Währenddessen bringen Senatorin Stahmer und ihre für den Gesundheitsbereich zuständige Staatssekretärin Ursula Kleinert auch die Gesundheitsstadträte gegen sich auf. Aktueller Konfliktpunkt ist der Krankenhausplan. Dessen Neufassung steht bislang in den Sternen, eine vereinbarte Beteiligung der Betroffenen, wie Patientengruppen und den Personalvertretungen des Krankenhauspersonals, ist ebenfalls nicht in Sicht. Politiker der Koalition erhalten die Planungsunterlagen zum Krankenhausbereich von Dritten statt von der Verwaltung selbst. „Da macht die alte CDU-Verwaltung weiter die alte Politik, und Kleinert und Stahmer durchblicken das gar nicht, sondern zeichnen ab“, meint die AL-Fraktionärin Gisela Wirths. Tiergartens Gesundheitsstadrätin Sabine Nitz-Spatz (AL): „Ich weiß gar nicht, ob man von Frau Kleinert anderes als eine Politik der Bettenstreichungen erwarten darf. Als ehemalige Vorsitzende der Betriebskrankenkassen steht sie für eine Politik, die seit Jahren Streichungen aus Kostengründen fordert.“ Auch in Bereichen, die kaum Gelder benötigen, wird keine neue Gesundheitspolitik spürbar. So wollten SPD und AL sogenannte regionale „Gesundheitskonferenzen“ einrichten. Vertreter aus der Verwaltung sollen dort mit Leuten aus Selbsthilfegruppen, Initiativen, Kirchen und sozialen Diensten eine bezirkliche Gesundheitsplanung durchführen. Diese regionalen Konferenzen sollten schließlich in einer Landesgesundheitskonferenz zusammengeführt werden. Nitz -Spatz: „Das wäre ein wichtiger Schritt zu einer Demokratisierung der Gesundheitspolitik.“ Allein in Tiergarten existiert wenigstens ein erster Tagungstermin im Oktober.

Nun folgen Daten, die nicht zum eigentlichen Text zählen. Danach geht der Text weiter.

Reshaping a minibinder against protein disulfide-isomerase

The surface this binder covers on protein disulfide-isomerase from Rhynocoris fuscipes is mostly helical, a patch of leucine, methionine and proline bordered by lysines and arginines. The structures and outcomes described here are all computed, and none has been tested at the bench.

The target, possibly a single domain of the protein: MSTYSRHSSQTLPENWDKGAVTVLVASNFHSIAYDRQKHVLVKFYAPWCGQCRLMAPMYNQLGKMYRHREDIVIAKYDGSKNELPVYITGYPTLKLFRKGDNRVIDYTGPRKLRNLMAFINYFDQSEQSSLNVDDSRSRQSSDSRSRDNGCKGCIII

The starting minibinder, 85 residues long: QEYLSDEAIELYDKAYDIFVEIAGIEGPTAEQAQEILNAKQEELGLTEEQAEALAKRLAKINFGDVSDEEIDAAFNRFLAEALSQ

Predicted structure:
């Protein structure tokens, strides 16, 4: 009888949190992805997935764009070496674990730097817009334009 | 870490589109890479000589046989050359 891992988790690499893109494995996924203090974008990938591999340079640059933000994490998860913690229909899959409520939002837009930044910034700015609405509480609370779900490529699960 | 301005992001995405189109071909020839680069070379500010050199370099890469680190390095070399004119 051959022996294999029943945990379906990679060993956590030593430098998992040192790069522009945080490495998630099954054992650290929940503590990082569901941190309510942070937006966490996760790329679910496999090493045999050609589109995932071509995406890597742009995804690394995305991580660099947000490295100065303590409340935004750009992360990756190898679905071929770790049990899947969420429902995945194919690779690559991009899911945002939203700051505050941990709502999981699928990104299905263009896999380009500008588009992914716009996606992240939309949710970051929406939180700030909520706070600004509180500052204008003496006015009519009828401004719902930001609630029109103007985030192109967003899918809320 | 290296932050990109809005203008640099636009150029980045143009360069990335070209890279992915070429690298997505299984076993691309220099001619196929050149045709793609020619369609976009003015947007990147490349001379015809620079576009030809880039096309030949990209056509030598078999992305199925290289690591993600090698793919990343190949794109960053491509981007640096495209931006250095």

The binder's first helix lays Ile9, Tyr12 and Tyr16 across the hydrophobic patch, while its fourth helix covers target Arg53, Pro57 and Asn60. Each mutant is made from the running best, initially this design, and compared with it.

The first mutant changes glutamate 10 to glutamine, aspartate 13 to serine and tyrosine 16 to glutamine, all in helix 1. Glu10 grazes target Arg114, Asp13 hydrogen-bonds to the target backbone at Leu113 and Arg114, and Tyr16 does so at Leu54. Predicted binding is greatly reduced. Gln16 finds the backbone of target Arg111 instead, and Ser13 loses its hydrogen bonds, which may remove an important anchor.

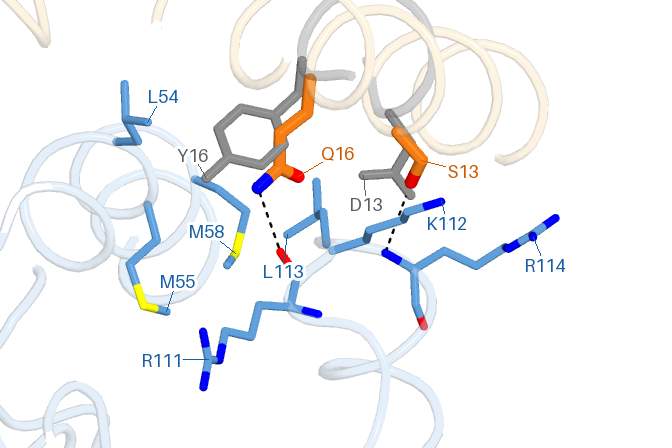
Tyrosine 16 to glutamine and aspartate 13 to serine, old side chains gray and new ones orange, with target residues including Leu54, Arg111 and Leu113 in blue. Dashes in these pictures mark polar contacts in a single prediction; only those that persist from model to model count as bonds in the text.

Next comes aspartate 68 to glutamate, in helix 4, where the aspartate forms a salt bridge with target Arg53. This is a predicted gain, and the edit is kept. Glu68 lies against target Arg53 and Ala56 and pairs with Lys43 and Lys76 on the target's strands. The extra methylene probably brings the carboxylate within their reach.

Bei der derzeitigen Diskussion um das Gesundheitsressort im rot-grünen Senat geht es aber auch um Führungsstile. Im Sozialstrang der Stahmer-Verwaltung gibt es kaum Probleme. Das rechnen viele dem dortigen Staatssekretär Armin Tschoepe, Exsozialdezernent aus Hamburg, zu. Der bemühe sich, die Umsetzung der Koalitionsvereinbarungen in Gang zu halten und notwendige Abstimmugnen mit anderen Senatsverwaltungen voranzubringen. „Im Gegensatz zum Gesundheitsbereich sehe ich kaum ein Feld, das brachliegt“, lobt AL-MdA Michael Haberkorn. Senatorin Stahmer und Staatssekratärin Kleinert hingegen hätten für neue Ideen meist kaum Zeit und würden während der Gespräche noch andere Akten durcharbeiten.

Der Ärger ist mittlerweile so groß, daß in der Al bereits über die Möglichkeit personeller Umbesetzungen gesprochen wird. Soll Ingrid Stahmer weg? „Diese Überlegungen sind noch sehr in den Anfängen. Ich will mich da nicht verbindlich äußern“, sagt Gisela Wirths. Sie wisse auch nicht, ob die Gesamt-AL eine solche Forderung mittragen würde. „Wenn es dazu kommt, muß Frau Kleinert aber in die Umbesetzung mit einbezogen werden.“ Eine andere Alternative wäre, den Strang der Gesundheitsverwaltung bei der Senatorin für Umwelt und Stadtentwicklung anzusiedeln. Dann wäre die rot-grüne Gesundheitspoltik mit einer solchen Angliederung auch ein gutes Stück näher an der Gesundheitsdefinition der Weltgesundheitsorganisation WHO, die seit einigen Jahren diesen Begriff nicht mehr als Abwesenheit von Krankheit, sondern als Ergebnis gesunder Umwelt- und Lebensbedingungen definiert.